(Saved data entries)
<<<<

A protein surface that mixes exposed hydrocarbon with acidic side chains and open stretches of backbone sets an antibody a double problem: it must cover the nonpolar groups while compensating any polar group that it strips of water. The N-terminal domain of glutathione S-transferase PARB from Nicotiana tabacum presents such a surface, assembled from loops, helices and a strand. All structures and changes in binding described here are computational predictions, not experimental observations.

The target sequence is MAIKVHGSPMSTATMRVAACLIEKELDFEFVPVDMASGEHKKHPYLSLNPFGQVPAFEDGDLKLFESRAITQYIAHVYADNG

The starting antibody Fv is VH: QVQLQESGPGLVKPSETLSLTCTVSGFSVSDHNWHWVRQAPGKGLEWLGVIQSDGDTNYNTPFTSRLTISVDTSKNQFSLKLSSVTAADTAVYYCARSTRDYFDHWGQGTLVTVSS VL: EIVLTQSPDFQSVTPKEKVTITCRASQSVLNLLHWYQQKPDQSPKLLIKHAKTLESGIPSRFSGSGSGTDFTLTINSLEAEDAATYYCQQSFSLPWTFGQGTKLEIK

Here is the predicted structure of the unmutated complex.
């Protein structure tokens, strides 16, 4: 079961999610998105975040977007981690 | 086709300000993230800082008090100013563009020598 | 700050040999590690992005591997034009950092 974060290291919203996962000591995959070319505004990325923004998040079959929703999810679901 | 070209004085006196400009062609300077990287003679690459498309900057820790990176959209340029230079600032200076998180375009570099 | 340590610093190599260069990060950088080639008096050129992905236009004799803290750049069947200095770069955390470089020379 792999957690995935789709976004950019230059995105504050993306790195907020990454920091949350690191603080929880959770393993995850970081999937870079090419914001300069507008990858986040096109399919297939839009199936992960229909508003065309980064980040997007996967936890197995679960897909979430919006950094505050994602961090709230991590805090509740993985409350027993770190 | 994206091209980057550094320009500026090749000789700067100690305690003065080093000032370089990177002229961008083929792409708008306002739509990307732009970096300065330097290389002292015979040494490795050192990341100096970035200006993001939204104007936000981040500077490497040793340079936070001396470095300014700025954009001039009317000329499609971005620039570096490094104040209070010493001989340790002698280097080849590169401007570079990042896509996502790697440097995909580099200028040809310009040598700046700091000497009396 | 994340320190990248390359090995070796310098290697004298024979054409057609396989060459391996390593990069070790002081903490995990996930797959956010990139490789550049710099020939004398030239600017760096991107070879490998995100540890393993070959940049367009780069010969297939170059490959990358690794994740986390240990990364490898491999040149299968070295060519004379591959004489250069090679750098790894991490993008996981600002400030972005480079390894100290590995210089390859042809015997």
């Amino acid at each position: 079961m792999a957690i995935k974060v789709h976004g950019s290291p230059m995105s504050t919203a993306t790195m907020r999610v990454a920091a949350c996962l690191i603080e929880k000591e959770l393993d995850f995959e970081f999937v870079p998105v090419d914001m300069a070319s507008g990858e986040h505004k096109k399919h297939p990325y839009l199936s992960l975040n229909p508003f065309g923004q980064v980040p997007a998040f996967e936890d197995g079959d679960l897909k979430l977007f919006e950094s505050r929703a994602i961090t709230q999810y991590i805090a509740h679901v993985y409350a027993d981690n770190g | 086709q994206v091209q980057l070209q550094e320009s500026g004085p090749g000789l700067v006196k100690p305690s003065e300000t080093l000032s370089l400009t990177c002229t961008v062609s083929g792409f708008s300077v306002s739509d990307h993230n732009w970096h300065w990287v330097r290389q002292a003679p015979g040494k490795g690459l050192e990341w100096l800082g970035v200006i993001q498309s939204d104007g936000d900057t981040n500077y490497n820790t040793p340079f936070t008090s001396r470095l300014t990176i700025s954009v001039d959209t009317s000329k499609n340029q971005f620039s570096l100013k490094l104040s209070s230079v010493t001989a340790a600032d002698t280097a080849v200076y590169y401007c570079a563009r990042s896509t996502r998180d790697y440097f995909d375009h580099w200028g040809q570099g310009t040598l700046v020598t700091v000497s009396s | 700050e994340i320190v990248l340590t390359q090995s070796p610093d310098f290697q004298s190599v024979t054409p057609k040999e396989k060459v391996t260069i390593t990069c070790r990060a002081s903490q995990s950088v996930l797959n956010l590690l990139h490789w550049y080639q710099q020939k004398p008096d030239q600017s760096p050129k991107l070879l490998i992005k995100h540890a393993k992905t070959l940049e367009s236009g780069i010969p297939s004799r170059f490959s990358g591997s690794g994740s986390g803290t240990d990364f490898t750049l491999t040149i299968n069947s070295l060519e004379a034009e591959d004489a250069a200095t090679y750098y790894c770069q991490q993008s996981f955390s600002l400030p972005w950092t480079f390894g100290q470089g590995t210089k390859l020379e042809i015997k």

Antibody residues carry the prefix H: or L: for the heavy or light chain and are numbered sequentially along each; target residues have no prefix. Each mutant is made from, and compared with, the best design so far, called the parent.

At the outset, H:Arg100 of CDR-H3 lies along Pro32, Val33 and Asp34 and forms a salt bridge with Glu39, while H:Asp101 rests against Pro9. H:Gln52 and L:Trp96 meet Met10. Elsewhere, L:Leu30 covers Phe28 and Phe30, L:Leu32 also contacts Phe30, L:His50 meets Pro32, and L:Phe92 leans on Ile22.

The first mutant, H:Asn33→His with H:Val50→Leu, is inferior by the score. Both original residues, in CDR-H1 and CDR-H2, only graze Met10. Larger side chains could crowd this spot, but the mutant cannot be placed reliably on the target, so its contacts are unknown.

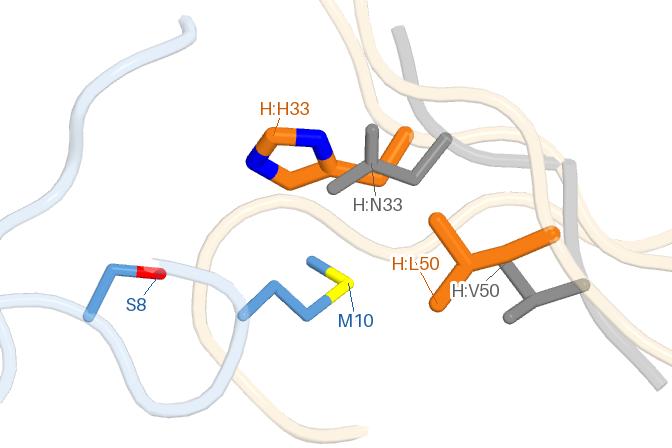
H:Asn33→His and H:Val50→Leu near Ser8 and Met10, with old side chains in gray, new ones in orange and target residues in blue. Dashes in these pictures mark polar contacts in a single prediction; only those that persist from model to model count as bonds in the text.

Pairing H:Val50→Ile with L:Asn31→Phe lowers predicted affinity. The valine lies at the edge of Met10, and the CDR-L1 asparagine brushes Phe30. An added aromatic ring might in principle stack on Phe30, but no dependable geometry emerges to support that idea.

>>>>

Exercise requirements: Report every line in the data above in which the word "target" appears.

Exercise solution:
The target sequence is MAIKVHGSPMSTATMRVAACLIEKELDFEFVPVDMASGEHKKHPYLSLNPFGQVPAFEDGDLKLFESRAITQYIAHVYADNG
Antibody residues carry the prefix H: or L: for the heavy or light chain and are numbered sequentially along each; target residues have no prefix. Each mutant is made from, and compared with, the best design so far, called the parent.
The first mutant, H:Asn33→His with H:Val50→Leu, is inferior by the score. Both original residues, in CDR-H1 and CDR-H2, only graze Met10. Larger side chains could crowd this spot, but the mutant cannot be placed reliably on the target, so its contacts are unknown.
H:Asn33→His and H:Val50→Leu near Ser8 and Met10, with old side chains in gray, new ones in orange and target residues in blue. Dashes in these pictures mark polar contacts in a single prediction; only those that persist from model to model count as bonds in the text.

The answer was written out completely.